Today, I returned to work and for the first time in almost a month, I saw most of my little babies. It was one of the greatest things to get to see them all again after such a long time. It's crazy how attached I have gotten to these kids and their families and how much they truly mean to me.
All week my mind has been going crazy thinking about school, my job, apartment stuff, my family and friends and all things that could possibly distract me.
However, today, my mind was brought to Mary, the mother of Jesus.
You see, today I was rocking one of our babies to sleep. Slowly, I could see her begin to really start sleeping. She is one of the most beautiful little girls I have ever seen with dark brown hair and big blue eyes. I love when she sleeps because without a doubt, she always dreams, and you can see her mouth curl into a sweet smile.

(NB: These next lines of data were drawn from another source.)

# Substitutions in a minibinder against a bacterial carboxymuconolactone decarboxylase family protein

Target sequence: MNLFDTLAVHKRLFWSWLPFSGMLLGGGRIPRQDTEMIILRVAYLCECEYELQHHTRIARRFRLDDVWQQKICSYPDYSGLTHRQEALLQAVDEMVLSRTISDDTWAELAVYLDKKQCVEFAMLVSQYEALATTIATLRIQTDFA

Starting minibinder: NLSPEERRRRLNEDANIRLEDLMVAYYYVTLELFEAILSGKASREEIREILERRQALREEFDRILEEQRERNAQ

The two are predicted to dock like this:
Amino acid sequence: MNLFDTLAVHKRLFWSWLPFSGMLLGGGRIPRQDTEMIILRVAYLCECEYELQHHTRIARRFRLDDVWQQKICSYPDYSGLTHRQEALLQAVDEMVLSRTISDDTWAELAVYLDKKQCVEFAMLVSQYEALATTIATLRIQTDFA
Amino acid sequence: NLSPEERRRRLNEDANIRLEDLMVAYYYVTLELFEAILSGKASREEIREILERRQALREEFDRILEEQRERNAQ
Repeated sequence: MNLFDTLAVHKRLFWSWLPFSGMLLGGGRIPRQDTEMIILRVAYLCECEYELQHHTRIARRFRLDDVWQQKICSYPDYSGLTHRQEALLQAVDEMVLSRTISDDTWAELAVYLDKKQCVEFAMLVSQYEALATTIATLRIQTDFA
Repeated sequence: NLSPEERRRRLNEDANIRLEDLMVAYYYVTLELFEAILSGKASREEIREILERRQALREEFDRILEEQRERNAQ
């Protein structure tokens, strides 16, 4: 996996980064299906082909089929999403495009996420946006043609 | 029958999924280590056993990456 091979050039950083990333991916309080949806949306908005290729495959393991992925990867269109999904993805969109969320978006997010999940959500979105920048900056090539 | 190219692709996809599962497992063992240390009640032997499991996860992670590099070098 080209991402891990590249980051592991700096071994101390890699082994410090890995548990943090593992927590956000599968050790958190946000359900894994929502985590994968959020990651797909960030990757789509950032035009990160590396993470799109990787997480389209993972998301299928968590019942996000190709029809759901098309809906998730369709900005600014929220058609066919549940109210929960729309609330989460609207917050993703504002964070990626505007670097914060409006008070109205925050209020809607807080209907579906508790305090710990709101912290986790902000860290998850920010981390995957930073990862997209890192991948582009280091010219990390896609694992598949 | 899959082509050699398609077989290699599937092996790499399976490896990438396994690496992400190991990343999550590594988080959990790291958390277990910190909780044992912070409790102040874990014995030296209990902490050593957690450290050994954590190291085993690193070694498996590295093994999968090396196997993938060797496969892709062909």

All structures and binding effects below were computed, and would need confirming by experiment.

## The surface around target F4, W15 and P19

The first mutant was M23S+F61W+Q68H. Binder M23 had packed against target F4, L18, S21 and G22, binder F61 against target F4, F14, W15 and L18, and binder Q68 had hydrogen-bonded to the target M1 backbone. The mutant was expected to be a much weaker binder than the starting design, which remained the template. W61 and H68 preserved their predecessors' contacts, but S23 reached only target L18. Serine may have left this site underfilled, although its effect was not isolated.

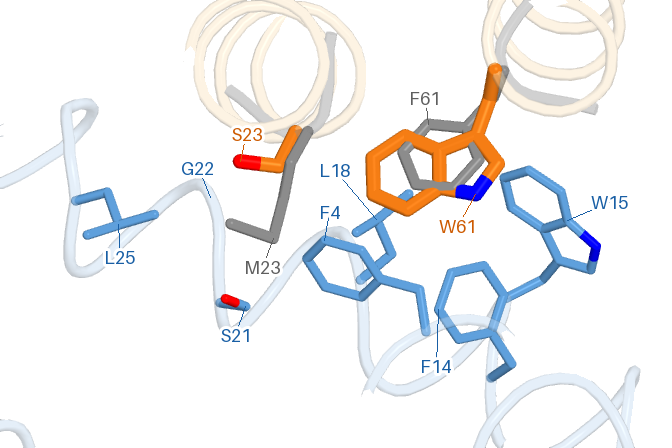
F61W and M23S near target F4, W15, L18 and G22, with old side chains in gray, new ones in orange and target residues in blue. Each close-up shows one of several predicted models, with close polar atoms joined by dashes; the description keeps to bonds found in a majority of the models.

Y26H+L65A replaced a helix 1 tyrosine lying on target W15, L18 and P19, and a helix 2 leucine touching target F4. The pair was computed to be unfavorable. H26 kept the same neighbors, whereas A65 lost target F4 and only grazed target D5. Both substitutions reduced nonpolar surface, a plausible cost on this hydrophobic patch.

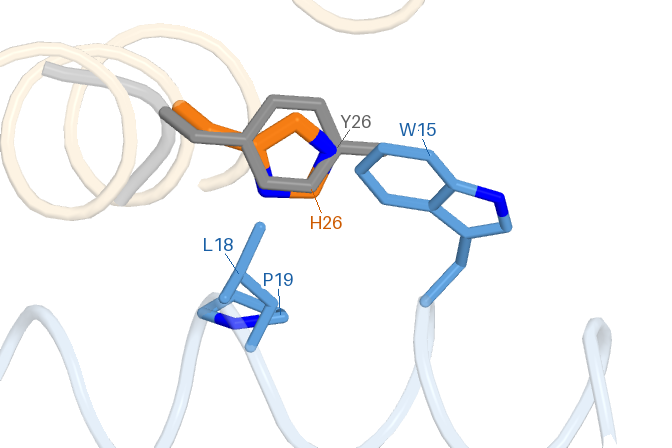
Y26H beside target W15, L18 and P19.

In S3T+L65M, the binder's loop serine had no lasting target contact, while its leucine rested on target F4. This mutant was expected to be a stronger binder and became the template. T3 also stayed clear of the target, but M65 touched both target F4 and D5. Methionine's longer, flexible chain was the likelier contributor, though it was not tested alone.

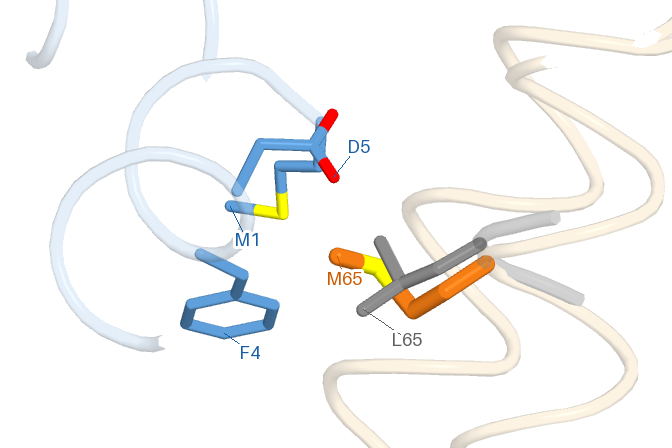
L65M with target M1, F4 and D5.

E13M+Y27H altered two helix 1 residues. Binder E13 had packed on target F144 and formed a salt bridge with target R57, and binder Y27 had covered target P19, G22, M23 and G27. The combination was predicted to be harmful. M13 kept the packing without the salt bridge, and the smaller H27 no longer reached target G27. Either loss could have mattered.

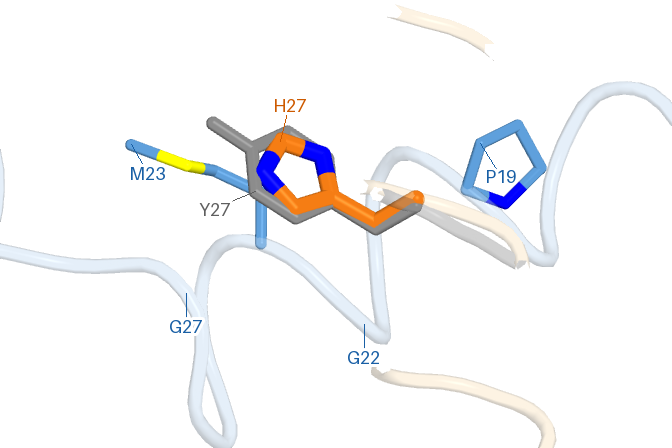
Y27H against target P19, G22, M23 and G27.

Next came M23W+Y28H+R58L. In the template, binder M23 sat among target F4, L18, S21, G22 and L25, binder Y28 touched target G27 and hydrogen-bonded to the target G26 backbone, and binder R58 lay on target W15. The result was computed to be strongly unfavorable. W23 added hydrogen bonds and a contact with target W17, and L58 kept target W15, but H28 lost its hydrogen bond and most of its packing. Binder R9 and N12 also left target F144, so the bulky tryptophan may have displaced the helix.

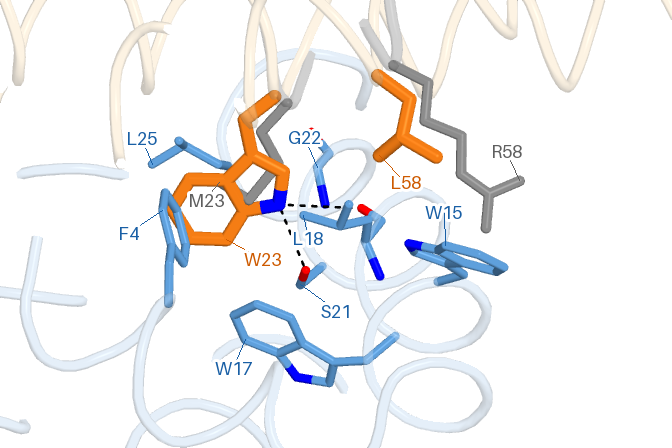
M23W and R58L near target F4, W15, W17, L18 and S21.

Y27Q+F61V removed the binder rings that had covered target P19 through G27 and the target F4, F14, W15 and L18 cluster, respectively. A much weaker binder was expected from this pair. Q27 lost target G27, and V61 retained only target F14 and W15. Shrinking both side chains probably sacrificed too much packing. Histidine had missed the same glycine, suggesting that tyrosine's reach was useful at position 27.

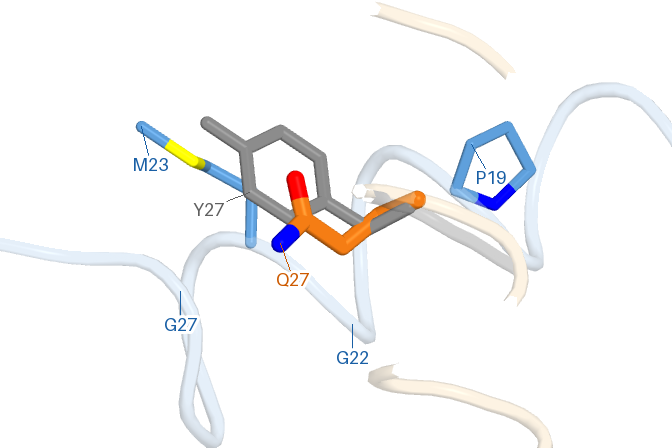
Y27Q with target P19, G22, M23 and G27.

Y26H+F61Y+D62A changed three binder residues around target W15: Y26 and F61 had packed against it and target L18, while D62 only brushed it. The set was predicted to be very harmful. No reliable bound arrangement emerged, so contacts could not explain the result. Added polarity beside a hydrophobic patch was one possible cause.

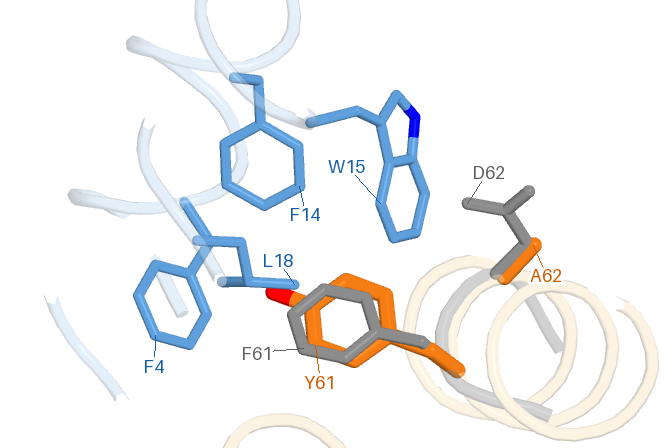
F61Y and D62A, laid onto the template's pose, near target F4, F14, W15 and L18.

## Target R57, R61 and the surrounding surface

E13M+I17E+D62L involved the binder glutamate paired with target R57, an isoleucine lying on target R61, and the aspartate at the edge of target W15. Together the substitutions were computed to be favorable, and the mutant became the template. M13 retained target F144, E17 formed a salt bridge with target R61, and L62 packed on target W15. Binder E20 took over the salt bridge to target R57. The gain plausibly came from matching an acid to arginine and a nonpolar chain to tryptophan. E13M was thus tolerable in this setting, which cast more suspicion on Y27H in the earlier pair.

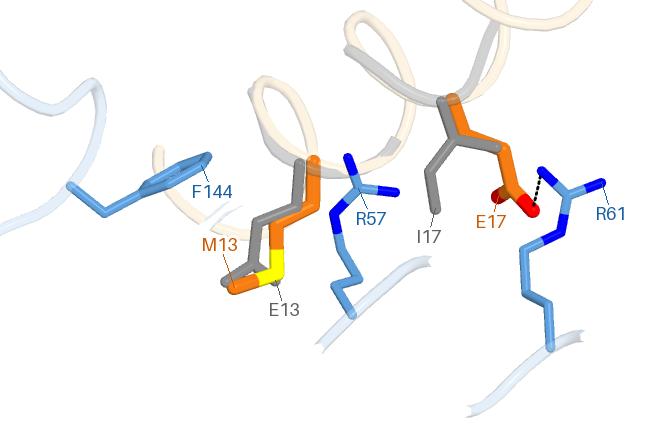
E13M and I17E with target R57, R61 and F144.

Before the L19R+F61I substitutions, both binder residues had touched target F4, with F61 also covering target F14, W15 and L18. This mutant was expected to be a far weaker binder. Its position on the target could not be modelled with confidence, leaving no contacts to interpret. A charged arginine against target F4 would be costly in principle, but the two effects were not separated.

I started thinking of Mary and how she must have felt when she held Jesus for the first time. There is no doubt in my mind that she was filled with great joy, love, hope and sadness. She knew she would have to one day let him go. She knew that it would be the hardest thing she would have to do.
As I was holding this sweet gift from God, I started to have tears come to my eyes. She is not my daughter, but I could not even imagine giving her up. There is nothing that could convince me to let that little girl go.
But Mary did just that. And I truly want to be like Mary.
You see, she was so filled with the love of Christ that serving Him was her primary goal. She did not allow the Earthly emotions she was feeling to get in the way of her love and undevoted attention to the call the Lord had set out for her.
I want to be so filled with the love of Christ and so devoted to His calling that I am untouched by the responses the world has. I hope that I have the courage to live in His will for me no matter the cost and no matter the situation.
Holding that sweet angel today was one of the most rewarding blessings. But, knowing the God has a greater plan for her made me realize even more how I want to be a Mary. I want to live knowing that even though there might be pain, the Lord has something greater in store.
Yeah, that's it. I want to be like Mary.